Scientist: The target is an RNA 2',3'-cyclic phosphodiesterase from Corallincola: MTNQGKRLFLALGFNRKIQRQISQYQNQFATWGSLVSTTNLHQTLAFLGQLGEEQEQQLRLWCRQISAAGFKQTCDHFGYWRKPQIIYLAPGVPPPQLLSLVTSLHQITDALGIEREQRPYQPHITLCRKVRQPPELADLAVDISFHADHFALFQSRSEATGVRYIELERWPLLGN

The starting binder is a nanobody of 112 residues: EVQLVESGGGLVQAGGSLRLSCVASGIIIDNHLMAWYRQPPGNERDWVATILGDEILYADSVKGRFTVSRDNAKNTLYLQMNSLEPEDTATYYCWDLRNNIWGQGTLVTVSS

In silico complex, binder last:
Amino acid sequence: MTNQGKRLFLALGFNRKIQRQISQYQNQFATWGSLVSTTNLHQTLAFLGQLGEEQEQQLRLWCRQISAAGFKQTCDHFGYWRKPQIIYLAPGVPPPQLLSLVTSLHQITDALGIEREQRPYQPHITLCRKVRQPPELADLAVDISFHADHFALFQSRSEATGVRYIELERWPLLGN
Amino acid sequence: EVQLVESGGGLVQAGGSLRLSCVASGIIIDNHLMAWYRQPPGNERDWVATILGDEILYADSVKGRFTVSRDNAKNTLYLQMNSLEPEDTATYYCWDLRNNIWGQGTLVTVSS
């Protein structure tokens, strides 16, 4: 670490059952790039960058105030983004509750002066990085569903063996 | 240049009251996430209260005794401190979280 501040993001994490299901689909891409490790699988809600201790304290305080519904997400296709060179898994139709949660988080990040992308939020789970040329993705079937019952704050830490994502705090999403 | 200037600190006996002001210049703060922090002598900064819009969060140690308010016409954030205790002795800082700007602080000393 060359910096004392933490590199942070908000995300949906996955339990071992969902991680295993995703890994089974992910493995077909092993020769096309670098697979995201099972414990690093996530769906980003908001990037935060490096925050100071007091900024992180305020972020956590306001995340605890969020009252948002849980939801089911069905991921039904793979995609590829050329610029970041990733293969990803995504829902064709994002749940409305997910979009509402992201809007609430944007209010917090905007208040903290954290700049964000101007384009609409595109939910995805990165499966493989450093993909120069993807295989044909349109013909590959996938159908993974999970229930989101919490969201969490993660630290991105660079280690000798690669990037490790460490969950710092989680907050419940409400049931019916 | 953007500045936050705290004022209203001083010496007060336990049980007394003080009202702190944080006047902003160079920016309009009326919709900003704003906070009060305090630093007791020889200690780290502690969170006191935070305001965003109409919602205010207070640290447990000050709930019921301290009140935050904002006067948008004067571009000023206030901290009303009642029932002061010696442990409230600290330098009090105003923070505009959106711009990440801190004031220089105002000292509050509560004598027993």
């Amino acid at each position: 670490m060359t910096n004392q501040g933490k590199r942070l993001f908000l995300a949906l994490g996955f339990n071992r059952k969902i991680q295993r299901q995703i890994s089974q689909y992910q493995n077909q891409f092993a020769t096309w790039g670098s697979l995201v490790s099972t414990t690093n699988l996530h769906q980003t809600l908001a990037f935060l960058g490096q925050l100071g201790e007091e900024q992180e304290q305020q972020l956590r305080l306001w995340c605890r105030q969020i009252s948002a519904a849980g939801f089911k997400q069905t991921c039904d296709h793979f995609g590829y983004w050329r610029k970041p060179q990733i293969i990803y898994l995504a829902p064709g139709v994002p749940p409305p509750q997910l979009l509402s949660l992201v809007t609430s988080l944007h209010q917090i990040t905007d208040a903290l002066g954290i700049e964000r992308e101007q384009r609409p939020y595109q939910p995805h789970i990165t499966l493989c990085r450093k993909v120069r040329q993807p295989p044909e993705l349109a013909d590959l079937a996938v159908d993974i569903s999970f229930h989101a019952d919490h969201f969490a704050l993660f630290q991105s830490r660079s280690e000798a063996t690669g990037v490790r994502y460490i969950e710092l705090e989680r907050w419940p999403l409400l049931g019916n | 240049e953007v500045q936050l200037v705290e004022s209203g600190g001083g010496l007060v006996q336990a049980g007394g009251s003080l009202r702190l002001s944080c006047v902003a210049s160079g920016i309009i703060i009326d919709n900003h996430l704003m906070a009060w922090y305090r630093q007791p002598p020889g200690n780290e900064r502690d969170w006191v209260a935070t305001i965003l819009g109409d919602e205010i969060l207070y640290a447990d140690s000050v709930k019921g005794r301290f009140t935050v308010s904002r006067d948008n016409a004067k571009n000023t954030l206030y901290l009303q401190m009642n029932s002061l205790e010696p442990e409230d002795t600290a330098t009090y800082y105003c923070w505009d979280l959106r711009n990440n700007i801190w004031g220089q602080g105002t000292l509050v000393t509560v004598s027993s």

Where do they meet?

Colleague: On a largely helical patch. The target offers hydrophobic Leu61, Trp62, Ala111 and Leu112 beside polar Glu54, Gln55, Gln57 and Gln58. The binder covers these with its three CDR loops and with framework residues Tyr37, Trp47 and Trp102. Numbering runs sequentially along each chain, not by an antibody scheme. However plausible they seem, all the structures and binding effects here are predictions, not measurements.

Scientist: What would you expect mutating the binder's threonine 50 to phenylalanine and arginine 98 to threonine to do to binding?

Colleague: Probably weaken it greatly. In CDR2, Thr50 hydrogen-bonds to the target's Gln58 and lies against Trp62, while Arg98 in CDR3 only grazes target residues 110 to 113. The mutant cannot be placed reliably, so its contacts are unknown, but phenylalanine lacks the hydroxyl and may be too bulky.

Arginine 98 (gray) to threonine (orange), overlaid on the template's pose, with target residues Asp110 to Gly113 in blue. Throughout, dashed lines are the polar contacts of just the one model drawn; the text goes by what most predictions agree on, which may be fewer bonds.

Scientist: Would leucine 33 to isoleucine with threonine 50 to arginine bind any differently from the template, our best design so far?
____________________
Output each line of the listing above that has "MTNQGKRLFLALGFNRKIQRQISQYQNQFATWGSLVSTTNLHQTLAFLGQLGEEQEQQLRLWCRQISAAGFKQTCDHFGYWRKPQIIYLAPGVPPPQLLSLVTSLHQITDALGIEREQRPYQPHITLCRKVRQPPELADLAVDISFHADHFALFQSRSEATGVRYIELERWPLLGN".

WRITTEN ANSWER ->
Scientist: The target is an RNA 2',3'-cyclic phosphodiesterase from Corallincola: MTNQGKRLFLALGFNRKIQRQISQYQNQFATWGSLVSTTNLHQTLAFLGQLGEEQEQQLRLWCRQISAAGFKQTCDHFGYWRKPQIIYLAPGVPPPQLLSLVTSLHQITDALGIEREQRPYQPHITLCRKVRQPPELADLAVDISFHADHFALFQSRSEATGVRYIELERWPLLGN
Amino acid sequence: MTNQGKRLFLALGFNRKIQRQISQYQNQFATWGSLVSTTNLHQTLAFLGQLGEEQEQQLRLWCRQISAAGFKQTCDHFGYWRKPQIIYLAPGVPPPQLLSLVTSLHQITDALGIEREQRPYQPHITLCRKVRQPPELADLAVDISFHADHFALFQSRSEATGVRYIELERWPLLGN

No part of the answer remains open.